[São Paulo, Brazil — In the summer of 2023, Matheus, a 26-year-old nonbinary individual, terminated his pregnancy at a friend’s house. Matheus, who uses he/she pronouns, said he made the decision because he felt unsafe with the person he had sex with, and the pregnancy triggered his gender dysphoria.
In Brazil, abortions are criminalized, except in cases where the pregnancy is a result of rape, the life of the pregnant person is at risk, or in cases of fetal anencephaly. However, many gender and abortion rights activists told CNN that some cisgender women and trans men prefer to end their pregnancies illegally, even if they could qualify for the legal exceptions. This is because they avoid the stigma they have historically faced while seeking an abortion and the requisite assessments by a multidisciplinary health team, which can be arduous and traumatic.

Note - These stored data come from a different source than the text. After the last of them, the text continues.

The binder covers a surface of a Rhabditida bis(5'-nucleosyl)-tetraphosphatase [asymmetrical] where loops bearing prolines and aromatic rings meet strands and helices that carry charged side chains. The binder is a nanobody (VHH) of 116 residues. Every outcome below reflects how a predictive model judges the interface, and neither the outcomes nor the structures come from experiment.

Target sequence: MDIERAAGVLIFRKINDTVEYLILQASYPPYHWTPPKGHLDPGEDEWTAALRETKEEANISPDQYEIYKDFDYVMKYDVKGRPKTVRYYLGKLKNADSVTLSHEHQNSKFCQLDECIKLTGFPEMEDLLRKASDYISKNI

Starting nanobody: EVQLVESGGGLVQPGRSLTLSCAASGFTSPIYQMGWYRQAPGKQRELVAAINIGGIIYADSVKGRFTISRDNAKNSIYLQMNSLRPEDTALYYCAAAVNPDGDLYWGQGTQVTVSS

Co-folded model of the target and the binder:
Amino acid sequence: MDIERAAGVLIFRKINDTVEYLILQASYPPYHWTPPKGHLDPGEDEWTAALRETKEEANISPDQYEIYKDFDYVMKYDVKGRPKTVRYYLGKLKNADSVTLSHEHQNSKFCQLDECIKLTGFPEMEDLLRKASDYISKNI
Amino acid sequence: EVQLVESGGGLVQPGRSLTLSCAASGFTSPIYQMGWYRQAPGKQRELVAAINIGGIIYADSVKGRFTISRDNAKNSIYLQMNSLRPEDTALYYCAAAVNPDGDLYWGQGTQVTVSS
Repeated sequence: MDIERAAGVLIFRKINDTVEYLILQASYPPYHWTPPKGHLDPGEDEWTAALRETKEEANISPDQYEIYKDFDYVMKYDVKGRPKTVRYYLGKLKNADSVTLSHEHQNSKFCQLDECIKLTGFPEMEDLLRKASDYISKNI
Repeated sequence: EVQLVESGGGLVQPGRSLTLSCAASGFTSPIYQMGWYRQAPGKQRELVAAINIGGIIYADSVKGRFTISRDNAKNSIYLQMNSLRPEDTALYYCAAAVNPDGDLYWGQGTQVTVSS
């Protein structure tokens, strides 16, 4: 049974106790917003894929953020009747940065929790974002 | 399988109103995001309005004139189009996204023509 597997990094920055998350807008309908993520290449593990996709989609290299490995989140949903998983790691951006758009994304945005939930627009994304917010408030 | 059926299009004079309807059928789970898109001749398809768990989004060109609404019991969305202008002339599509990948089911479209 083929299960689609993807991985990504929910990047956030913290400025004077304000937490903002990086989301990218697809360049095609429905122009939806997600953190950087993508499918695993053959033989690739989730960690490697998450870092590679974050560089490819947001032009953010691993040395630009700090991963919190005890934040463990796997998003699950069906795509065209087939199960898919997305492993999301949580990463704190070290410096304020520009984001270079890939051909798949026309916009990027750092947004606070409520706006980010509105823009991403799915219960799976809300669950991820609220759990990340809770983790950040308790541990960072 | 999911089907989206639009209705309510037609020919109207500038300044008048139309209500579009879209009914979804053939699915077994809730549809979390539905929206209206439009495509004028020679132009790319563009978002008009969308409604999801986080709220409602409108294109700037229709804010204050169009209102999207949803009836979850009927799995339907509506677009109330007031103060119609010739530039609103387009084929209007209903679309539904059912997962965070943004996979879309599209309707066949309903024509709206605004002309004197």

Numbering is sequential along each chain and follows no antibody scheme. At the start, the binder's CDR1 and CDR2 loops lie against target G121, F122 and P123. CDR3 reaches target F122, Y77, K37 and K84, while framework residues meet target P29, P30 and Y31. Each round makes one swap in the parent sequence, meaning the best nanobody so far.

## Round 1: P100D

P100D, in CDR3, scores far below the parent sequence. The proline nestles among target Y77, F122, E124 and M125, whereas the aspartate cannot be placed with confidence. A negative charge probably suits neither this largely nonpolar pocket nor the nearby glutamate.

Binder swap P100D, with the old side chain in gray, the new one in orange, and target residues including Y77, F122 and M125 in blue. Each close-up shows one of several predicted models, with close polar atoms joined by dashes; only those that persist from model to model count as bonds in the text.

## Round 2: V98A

As of 2023, 213 people in Brazil were prosecuted for self-inducing an abortion or performing an abortion with the person’s consent, according to the National Council of Justice. This has led to difficulties for both trans men and cisgender women, causing them to forget about legal abortion and pursue an illegal abortion.
Matheus, who is a trans man, bought misoprostol online and took the pills at a friend’s house, experiencing complications and eventually needing to be hospitalized. Another trans man, Antonio, had to rely on cheap herbal teas to attempt to avoid pregnancy, as he was unable to access abortion pills.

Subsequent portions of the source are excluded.